START Material shown
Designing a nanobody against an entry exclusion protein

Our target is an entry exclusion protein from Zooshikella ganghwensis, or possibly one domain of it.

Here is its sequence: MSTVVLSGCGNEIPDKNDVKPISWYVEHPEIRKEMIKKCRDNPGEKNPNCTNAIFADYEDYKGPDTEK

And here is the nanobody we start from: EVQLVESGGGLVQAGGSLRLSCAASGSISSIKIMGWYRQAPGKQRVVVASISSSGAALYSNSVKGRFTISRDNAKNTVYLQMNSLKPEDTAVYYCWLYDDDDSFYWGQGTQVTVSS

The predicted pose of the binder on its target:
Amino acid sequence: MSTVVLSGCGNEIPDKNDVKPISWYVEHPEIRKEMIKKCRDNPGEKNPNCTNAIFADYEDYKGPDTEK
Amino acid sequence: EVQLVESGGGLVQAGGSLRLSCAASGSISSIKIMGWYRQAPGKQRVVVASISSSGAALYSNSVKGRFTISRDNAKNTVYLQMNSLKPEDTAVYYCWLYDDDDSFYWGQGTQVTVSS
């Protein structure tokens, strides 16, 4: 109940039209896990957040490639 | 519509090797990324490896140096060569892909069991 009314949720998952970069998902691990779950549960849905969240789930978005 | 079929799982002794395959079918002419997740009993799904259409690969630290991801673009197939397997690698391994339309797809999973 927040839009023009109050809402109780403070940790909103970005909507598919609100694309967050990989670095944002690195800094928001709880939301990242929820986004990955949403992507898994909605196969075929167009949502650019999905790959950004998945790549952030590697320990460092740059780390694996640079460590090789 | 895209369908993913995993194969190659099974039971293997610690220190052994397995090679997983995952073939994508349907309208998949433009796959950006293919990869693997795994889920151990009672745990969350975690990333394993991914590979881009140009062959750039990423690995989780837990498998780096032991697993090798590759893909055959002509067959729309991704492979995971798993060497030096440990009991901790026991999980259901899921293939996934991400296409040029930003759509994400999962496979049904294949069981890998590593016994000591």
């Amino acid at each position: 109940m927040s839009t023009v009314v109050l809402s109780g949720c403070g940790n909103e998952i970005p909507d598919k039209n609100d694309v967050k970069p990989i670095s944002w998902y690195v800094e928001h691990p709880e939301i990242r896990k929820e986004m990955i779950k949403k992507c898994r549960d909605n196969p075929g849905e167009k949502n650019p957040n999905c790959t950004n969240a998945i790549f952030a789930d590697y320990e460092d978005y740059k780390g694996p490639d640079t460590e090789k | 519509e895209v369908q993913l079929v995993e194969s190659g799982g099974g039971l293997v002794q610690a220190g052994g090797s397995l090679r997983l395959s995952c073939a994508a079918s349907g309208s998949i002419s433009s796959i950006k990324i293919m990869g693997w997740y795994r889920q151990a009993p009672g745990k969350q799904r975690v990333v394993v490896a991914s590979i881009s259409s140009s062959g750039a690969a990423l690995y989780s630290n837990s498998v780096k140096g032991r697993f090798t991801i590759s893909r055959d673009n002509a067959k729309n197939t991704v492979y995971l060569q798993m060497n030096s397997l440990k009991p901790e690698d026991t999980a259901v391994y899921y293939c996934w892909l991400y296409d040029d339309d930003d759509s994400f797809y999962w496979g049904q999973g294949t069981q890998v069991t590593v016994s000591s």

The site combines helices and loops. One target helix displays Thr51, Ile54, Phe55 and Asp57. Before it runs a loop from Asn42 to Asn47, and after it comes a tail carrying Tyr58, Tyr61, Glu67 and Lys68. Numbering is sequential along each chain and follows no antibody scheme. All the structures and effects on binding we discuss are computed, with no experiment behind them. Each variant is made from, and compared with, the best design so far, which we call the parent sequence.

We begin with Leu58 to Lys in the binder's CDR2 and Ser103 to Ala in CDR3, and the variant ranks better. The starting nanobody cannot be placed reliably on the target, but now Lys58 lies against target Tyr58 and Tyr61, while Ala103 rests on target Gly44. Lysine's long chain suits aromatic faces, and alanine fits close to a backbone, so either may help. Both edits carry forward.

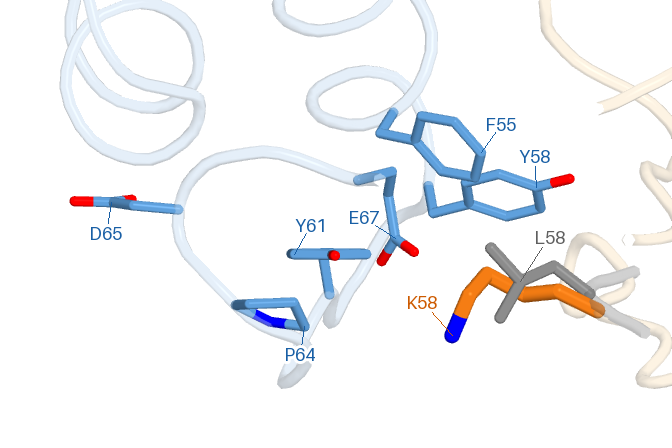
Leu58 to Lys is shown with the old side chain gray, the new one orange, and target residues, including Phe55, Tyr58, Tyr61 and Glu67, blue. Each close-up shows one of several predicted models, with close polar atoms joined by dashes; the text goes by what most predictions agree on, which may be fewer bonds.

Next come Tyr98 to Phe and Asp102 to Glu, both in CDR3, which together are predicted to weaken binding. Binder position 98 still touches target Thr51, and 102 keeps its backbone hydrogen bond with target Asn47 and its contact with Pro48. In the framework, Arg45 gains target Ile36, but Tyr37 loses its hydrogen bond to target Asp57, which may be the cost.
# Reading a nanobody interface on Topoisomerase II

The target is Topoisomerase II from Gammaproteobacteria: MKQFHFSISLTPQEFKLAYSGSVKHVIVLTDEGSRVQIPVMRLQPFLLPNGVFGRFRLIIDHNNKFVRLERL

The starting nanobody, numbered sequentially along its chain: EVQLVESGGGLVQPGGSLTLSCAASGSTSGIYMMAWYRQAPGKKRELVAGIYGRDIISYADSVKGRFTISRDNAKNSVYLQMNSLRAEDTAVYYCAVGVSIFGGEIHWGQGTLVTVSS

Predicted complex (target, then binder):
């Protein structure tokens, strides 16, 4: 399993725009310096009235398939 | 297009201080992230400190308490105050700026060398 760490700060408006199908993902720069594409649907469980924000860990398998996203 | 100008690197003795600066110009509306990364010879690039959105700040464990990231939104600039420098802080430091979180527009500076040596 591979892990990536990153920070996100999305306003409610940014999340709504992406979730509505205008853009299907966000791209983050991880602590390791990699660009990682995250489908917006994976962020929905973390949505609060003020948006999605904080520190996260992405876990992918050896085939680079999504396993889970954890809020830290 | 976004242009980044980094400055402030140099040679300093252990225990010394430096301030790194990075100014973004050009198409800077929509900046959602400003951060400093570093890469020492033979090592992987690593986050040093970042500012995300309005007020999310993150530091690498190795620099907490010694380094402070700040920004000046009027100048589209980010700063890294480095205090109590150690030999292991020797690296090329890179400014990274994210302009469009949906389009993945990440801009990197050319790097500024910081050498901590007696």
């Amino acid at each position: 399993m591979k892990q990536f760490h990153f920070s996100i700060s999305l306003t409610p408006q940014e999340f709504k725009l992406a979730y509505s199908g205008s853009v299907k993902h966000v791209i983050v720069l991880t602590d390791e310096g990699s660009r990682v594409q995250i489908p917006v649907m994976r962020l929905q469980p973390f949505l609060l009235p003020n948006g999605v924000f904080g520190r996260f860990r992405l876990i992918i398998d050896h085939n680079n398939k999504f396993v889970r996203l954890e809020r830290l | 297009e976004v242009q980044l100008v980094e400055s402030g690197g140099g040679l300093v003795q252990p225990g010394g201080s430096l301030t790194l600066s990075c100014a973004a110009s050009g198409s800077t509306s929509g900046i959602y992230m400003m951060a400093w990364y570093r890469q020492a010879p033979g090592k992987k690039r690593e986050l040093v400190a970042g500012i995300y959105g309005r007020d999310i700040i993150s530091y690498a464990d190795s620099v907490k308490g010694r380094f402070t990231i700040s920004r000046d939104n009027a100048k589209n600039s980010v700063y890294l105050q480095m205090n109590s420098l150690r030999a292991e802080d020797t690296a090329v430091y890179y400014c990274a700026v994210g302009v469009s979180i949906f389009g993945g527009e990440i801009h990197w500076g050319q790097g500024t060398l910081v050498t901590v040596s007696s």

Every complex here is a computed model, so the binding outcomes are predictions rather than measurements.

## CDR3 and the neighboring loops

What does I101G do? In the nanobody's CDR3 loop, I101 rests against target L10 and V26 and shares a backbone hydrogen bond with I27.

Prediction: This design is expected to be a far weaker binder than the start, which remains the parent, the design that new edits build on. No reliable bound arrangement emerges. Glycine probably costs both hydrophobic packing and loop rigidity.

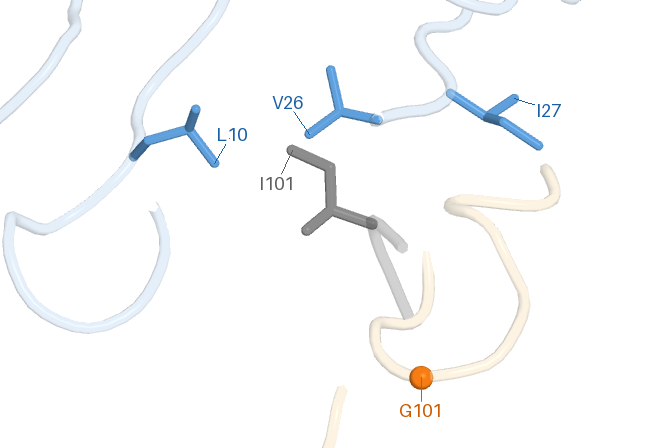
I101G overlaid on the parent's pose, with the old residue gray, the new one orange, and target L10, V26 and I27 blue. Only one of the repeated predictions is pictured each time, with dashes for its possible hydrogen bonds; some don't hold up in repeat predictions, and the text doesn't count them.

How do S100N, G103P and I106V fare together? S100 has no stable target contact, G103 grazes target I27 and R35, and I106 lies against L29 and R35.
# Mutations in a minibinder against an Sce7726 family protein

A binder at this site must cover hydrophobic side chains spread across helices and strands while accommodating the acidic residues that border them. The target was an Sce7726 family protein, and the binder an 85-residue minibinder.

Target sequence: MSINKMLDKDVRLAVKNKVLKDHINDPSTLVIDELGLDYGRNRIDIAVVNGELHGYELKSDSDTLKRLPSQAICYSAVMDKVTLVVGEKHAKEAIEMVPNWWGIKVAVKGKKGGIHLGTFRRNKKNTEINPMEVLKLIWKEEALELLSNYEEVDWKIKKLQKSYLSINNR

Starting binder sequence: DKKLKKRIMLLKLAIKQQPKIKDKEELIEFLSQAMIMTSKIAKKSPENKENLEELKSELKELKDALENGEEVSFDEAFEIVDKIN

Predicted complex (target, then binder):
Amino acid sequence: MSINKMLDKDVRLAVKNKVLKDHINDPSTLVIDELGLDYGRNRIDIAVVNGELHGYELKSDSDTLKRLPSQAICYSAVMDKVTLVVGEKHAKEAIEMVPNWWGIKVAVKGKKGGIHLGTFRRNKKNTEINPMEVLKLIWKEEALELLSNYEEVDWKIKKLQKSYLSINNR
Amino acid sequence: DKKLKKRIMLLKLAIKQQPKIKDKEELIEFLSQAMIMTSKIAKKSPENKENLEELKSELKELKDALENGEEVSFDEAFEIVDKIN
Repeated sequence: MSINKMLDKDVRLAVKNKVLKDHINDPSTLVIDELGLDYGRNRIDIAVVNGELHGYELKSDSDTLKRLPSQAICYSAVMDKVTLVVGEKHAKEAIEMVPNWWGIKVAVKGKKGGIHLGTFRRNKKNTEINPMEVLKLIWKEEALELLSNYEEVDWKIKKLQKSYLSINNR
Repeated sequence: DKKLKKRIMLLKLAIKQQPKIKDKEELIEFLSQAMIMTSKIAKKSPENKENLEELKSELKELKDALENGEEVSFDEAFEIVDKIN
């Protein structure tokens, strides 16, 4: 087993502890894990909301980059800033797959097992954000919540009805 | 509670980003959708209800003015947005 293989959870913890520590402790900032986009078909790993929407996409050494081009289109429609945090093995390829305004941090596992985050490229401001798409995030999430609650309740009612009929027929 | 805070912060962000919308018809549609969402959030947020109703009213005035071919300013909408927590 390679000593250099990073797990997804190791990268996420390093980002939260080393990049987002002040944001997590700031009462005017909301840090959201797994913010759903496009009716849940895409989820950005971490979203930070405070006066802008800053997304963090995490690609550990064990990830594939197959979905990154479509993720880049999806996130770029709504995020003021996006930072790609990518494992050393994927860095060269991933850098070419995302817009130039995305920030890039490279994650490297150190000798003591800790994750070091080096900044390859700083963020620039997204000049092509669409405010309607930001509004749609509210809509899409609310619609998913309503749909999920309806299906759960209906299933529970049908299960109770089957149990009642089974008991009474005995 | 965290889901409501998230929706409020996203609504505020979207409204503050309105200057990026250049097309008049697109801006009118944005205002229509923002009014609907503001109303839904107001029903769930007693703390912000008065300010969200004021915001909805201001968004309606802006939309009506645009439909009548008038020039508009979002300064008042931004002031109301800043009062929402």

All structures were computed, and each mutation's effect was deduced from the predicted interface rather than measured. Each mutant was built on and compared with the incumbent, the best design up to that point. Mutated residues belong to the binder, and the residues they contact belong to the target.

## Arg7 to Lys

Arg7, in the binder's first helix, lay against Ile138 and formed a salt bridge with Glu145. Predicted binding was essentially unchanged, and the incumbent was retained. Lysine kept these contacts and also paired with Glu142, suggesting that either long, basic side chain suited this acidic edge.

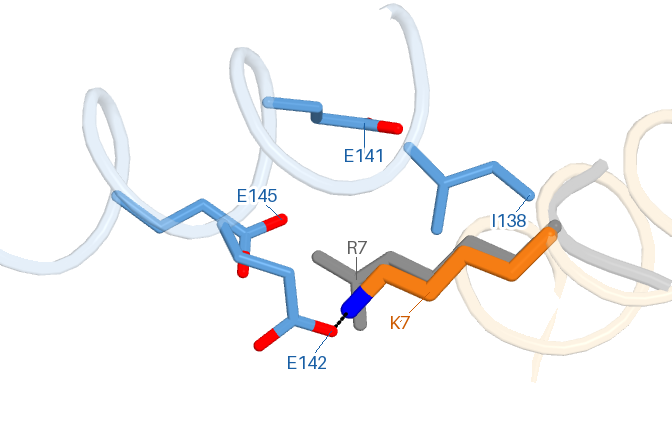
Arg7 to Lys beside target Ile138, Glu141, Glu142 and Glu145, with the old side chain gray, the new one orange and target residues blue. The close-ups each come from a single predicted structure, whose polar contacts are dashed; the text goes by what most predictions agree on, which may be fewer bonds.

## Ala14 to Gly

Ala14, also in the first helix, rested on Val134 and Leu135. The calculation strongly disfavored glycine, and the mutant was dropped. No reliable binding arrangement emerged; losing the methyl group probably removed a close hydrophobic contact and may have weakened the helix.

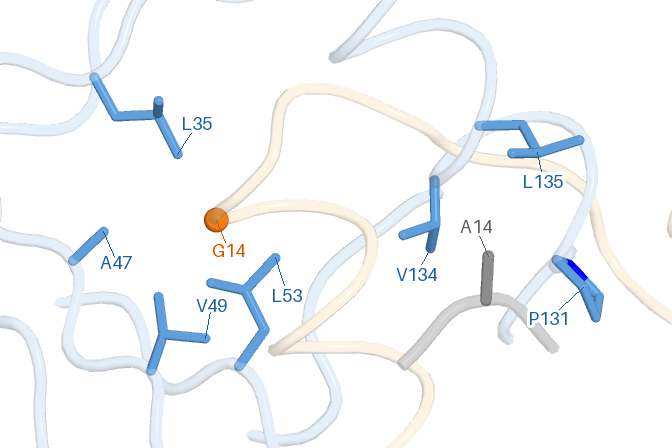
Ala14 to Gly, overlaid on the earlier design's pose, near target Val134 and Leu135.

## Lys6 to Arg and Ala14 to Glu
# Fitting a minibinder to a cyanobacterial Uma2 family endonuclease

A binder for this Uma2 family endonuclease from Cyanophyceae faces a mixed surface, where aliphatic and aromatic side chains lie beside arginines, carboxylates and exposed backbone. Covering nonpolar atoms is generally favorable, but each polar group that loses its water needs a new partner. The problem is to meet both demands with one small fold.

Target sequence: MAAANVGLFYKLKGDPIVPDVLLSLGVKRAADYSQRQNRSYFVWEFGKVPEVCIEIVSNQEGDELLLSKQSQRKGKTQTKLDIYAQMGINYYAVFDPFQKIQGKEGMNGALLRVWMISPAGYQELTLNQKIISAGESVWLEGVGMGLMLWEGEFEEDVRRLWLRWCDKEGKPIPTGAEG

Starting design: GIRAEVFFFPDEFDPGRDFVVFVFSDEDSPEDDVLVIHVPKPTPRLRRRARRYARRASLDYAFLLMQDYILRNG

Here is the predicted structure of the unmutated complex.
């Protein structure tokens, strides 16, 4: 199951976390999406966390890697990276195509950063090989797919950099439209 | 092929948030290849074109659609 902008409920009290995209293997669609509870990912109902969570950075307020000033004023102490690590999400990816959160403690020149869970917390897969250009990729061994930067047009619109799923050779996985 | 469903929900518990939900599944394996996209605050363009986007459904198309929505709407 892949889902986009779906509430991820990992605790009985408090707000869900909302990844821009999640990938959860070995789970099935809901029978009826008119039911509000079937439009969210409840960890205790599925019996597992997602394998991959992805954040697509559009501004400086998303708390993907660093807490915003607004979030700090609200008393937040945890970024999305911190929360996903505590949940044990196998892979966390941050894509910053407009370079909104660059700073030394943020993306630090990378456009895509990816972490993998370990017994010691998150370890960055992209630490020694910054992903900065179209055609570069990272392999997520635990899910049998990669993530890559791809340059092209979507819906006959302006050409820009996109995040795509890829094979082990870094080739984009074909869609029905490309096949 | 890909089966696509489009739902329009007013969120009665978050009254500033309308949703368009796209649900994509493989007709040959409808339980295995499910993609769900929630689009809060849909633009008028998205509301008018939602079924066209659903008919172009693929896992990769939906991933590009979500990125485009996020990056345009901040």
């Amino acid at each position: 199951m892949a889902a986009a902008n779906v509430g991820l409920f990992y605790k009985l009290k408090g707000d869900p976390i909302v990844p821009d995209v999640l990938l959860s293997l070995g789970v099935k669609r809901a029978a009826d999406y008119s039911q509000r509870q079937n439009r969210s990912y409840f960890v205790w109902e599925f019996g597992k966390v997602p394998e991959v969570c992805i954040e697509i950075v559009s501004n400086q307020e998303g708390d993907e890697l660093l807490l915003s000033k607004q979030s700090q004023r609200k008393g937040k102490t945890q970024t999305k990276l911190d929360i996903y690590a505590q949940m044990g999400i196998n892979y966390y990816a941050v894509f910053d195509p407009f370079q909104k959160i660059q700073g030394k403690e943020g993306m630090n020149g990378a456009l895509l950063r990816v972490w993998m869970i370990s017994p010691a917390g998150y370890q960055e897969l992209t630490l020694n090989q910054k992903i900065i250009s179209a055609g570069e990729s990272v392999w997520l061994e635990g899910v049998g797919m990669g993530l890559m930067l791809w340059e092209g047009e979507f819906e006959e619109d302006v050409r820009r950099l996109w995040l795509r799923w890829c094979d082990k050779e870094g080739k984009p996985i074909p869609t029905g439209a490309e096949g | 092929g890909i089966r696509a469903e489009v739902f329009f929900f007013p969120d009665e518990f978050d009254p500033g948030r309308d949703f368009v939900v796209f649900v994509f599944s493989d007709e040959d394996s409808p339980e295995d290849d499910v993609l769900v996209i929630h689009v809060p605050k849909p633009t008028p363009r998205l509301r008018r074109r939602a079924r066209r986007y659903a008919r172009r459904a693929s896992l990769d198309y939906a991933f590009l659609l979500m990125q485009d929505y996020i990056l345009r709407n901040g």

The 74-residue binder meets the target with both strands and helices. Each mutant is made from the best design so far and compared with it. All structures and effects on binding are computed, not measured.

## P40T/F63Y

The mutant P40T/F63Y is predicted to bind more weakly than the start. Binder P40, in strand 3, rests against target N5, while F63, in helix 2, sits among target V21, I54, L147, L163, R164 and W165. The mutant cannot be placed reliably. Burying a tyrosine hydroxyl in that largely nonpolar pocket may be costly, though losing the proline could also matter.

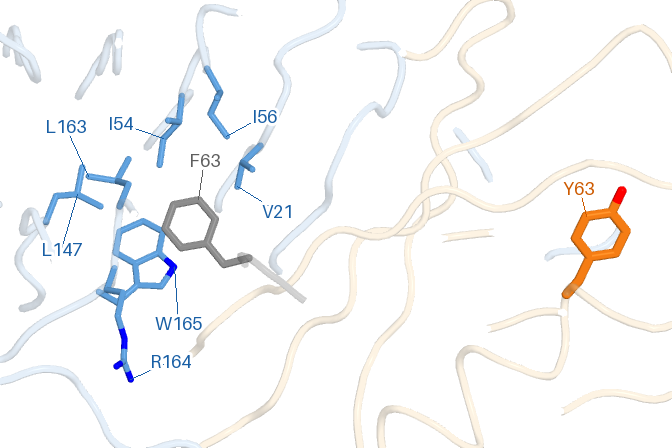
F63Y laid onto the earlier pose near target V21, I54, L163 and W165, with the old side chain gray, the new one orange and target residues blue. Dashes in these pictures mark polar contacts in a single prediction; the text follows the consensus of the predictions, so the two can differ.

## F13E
END Material shown
Exercise instructions: What is the number of lines in the listing that contain the string "than"? Give it alone.

Response to this task: 4